Nell'analisi di rarefazione per ogni paese, l'indice di diversità di Shannon è stato utilizzato come misura della diversità del lievito del suolo. Le curve di rarefazione risultanti si avvicinavano all'asintoto di saturazione, indicando che un campionamento aggiuntivo non avrebbe probabilmente prodotto una maggiore diversità di lieviti. La crescita miceliale su placche formava la morfologia verde ondeggiata tipica dell'Aspergillus fumigatus.
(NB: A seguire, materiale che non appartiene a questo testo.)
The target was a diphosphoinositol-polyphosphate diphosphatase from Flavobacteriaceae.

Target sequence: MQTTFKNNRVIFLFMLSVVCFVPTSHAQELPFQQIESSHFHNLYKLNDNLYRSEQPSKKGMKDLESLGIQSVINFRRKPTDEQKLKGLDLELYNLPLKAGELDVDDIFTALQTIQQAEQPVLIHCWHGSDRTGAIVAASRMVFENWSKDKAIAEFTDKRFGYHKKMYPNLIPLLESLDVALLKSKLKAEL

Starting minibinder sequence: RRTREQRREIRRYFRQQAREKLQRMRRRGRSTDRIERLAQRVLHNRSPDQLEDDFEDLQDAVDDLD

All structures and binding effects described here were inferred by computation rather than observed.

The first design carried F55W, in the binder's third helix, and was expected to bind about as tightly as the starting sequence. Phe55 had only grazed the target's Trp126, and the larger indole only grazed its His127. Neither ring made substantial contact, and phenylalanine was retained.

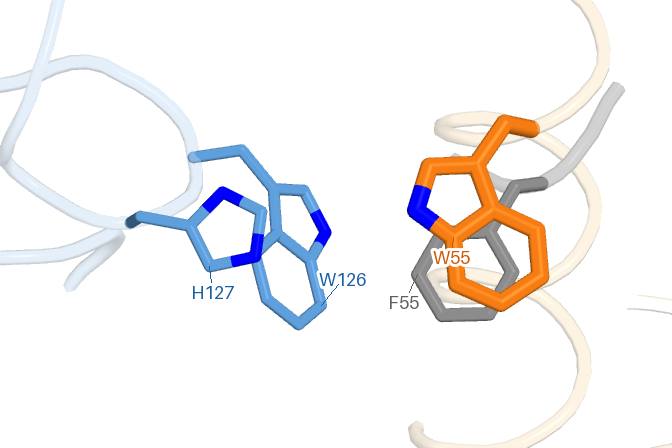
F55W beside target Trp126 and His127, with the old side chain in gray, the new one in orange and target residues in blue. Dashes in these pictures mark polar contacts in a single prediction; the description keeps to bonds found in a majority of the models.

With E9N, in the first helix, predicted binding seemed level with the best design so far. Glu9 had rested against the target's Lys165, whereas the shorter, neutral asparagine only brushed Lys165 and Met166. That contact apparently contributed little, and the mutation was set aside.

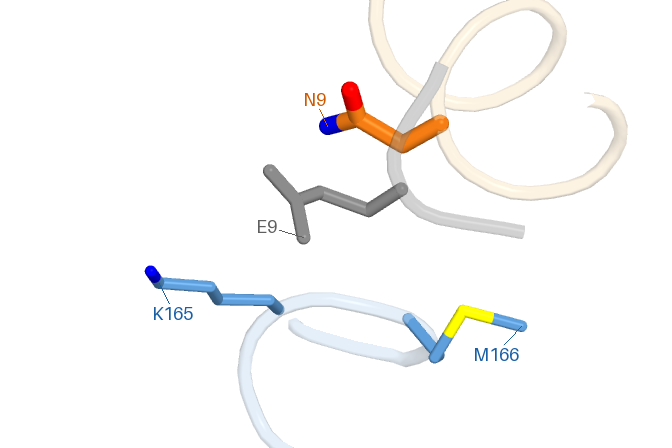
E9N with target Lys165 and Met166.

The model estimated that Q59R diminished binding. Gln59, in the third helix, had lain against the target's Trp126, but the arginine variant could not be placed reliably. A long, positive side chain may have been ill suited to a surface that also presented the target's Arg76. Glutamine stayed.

Altre specie fungine termotolleranti potrebbero essere presenti all'interno dello stesso campione di terreno e far crescere l'Aspergillus fumigatus sulla stessa piastra o da sole. La struttura del conidioforo aspergillus fumigatus osservata e identificata al microscopio ottico ha rivelato che i conidiofori hanno una palla sulla morfologia del bastone e i conidiofori sono uniseriati, dove le fialidi attaccate alle catene dei conidi sono attaccate direttamente alla vescicola sferica. Un bieriato generato dal cromatogramma ha rivelato i tre canali visualizzando le lunghezze dei frammenti di Aspergillus fumigatus dinucleotide, trinucleotide e tetranucleotide brevi ripetizioni tandem loci.

È possibile generare una rete di spanning minimo di alta qualità utilizzando lo script R plot_poppr_msn o imsn. Un'analisi discriminatoria dei componenti principali è un altro metodo per visualizzare le relazioni genetiche tra i ceppi. L'aggiunta di benomil e cloramfenicolo ai mezzi di crescita previene la crescita di muffe e batteri, rispettivamente, e favorisce la selezione del lievito.

Il cloramfenicolo riduce anche la fermentazione nei mezzi, riducendo l'accumulo di gas nei tubi di incubazione. L'esecuzione di metagenomica su campioni di suolo fornirà ulteriori informazioni sulla diversità culturale. Test sensibili di ceppi di A.fumigatus identificheranno la presenza di genotipi di resistenza.

Questo protocollo può essere applicato ad altri sistemi di lieviti e muffe con poche modifiche. Ha facilitato lo studio della diversità culturale del lievito del suolo e dei suoi predittori su scala globale.